Speaking of wheat, why doesn’t Campbell also note the astronomical correlations wheat flour has with various diseases: +46 with cervix cancer, +54 with hypertensive heart disease, +47 with stroke, +41 with diseases of the blood and blood-forming organs, and the aforementioned +67 with myocardial infarction and coronary heart disease? (None of these correlations appear to be tangled with any risk-heightening variables, either.)
- Campbell extrapolates this research beyond its logical scope: He concludes that all forms of animal protein have similar cancer-promoting properties in humans, and we’re therefore better off as vegans. This claim rests on several unproven assumptions:
- The casein-cancer mechanism behaves the same way in humans as in lab rats.
- Casein promotes cancer not just when isolated, but also when occurring in its natural food form (in a matrix of other milk substances like whey, bioactive peptides, conjugated linoleic acid, minerals, and vitamins, some of which appear to have anti-cancer properties).
- There are no differences between casein and other types of animal protein that could impose different effects on cancer growth/tumorigenesis.
- The rats in Campbell’s research consumed casein as their only protein source, the equivalent of someone eating zero plant protein for life. An unlikely scenario, to be sure.
- Also, it seems Campbell never mentions an obvious implication of a casein-cancer connection in humans: breast milk, which contains high levels of casein. Should women stop breastfeeding to reduce their children’s exposure to casein? Did nature really muck it up that much? Are children who are weaned later in life at increased risk for cancer, due to a longer exposure time the casein in their mothers’ milk? It does seem strange that casein, a substance universally consumed by young mammals, is so hazardous for health—especially since it’s designed for a time in life when the immune system is still fragile and developing.
- In sum, “The China Study” is a compelling collection of carefully chosen data. Unfortunately for both health seekers and the scientific community, Campbell appears to exclude relevant information when it indicts plant foods as causative of disease, or when it shows potential benefits for animal products.

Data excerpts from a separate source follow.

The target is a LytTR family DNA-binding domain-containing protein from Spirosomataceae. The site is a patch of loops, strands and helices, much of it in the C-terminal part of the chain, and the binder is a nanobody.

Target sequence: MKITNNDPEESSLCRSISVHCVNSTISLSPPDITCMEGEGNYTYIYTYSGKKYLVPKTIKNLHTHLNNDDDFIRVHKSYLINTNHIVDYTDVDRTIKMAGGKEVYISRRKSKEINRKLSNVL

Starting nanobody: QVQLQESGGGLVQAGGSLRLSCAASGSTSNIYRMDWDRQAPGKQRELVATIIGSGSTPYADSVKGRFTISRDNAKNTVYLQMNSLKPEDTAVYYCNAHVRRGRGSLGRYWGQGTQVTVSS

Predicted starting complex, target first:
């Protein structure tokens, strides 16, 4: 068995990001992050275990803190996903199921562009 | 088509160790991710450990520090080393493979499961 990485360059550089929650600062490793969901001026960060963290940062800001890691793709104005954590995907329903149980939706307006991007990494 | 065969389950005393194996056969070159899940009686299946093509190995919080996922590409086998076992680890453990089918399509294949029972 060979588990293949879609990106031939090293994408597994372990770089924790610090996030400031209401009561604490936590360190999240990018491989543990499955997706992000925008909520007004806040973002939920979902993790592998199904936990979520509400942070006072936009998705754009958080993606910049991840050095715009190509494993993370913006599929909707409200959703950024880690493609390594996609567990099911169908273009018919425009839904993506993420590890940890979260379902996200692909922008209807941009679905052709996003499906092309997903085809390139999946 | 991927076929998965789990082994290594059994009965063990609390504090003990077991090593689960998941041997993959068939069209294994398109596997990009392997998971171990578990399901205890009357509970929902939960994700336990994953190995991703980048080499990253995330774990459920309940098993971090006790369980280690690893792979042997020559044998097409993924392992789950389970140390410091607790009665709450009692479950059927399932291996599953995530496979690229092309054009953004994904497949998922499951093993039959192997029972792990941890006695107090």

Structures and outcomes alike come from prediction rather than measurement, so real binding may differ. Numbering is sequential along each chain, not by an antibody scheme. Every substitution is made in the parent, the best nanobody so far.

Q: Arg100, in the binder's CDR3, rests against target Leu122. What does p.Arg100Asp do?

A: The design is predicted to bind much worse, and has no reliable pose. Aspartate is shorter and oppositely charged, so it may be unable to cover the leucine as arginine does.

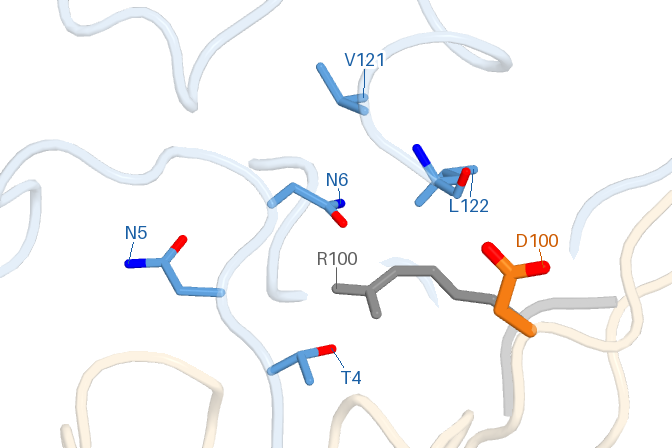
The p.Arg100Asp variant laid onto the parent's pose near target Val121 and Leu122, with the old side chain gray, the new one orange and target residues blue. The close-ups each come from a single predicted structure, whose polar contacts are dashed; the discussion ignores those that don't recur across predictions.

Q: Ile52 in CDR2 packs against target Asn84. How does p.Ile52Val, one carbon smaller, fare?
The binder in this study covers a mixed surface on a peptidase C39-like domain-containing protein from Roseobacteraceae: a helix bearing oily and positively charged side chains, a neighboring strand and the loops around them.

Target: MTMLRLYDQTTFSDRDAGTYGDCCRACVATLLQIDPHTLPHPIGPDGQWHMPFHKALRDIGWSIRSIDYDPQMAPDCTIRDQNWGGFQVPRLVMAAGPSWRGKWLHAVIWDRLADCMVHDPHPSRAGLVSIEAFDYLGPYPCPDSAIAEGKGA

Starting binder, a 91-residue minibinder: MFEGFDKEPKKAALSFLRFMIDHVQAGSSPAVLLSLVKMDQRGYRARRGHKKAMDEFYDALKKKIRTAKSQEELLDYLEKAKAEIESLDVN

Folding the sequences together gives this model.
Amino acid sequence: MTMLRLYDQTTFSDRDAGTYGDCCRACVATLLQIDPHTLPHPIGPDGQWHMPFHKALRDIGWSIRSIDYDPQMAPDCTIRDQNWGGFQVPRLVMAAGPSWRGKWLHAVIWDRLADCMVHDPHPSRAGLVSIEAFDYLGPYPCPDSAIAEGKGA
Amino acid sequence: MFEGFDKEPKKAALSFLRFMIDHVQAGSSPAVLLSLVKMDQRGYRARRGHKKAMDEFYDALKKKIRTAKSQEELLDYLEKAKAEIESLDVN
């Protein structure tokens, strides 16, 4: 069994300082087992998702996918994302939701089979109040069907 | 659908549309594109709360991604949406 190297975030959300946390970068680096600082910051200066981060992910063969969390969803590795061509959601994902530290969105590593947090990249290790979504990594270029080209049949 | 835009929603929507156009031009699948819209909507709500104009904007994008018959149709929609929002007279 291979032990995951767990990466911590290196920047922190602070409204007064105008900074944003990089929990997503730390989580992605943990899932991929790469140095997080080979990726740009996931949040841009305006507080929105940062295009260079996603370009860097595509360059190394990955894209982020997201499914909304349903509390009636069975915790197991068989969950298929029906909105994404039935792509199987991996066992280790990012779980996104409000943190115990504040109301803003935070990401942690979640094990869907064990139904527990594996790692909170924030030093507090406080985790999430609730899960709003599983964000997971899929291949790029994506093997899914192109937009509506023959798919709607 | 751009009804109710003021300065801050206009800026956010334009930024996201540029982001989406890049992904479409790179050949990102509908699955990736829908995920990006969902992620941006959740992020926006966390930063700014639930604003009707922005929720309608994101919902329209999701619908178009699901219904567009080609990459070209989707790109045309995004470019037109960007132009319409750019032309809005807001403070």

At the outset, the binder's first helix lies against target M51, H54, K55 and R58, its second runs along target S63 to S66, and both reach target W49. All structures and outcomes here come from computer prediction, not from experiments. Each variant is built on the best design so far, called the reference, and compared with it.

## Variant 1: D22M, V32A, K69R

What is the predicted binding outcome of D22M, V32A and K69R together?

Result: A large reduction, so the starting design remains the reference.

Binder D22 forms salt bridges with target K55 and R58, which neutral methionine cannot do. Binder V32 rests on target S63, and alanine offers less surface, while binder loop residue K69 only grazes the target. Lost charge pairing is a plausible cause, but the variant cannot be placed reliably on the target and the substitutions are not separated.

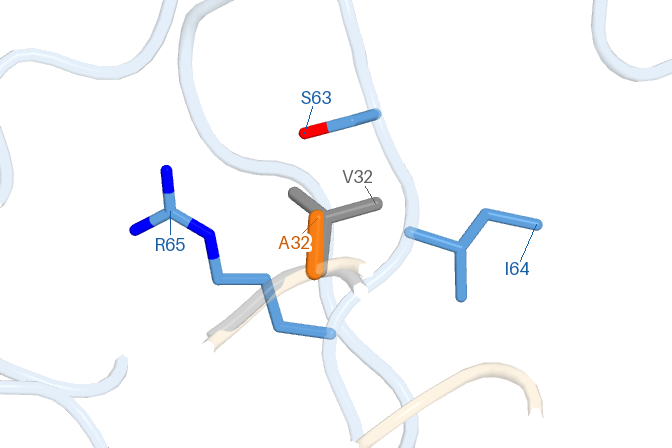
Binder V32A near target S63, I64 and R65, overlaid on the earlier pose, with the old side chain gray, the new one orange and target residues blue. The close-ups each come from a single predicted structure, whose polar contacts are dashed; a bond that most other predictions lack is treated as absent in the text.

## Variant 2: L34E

This presents readers with a strongly misleading interpretation of the original China Study data, as well as a slanted perspective of nutritional research from other arenas (including some that Campbell himself conducted).
- It’s no surprise “The China Study” has been so widely embraced within the vegan and vegetarian community: It says point-blank what any vegan wants to hear—that there’s scientific rationale for avoiding all animal foods.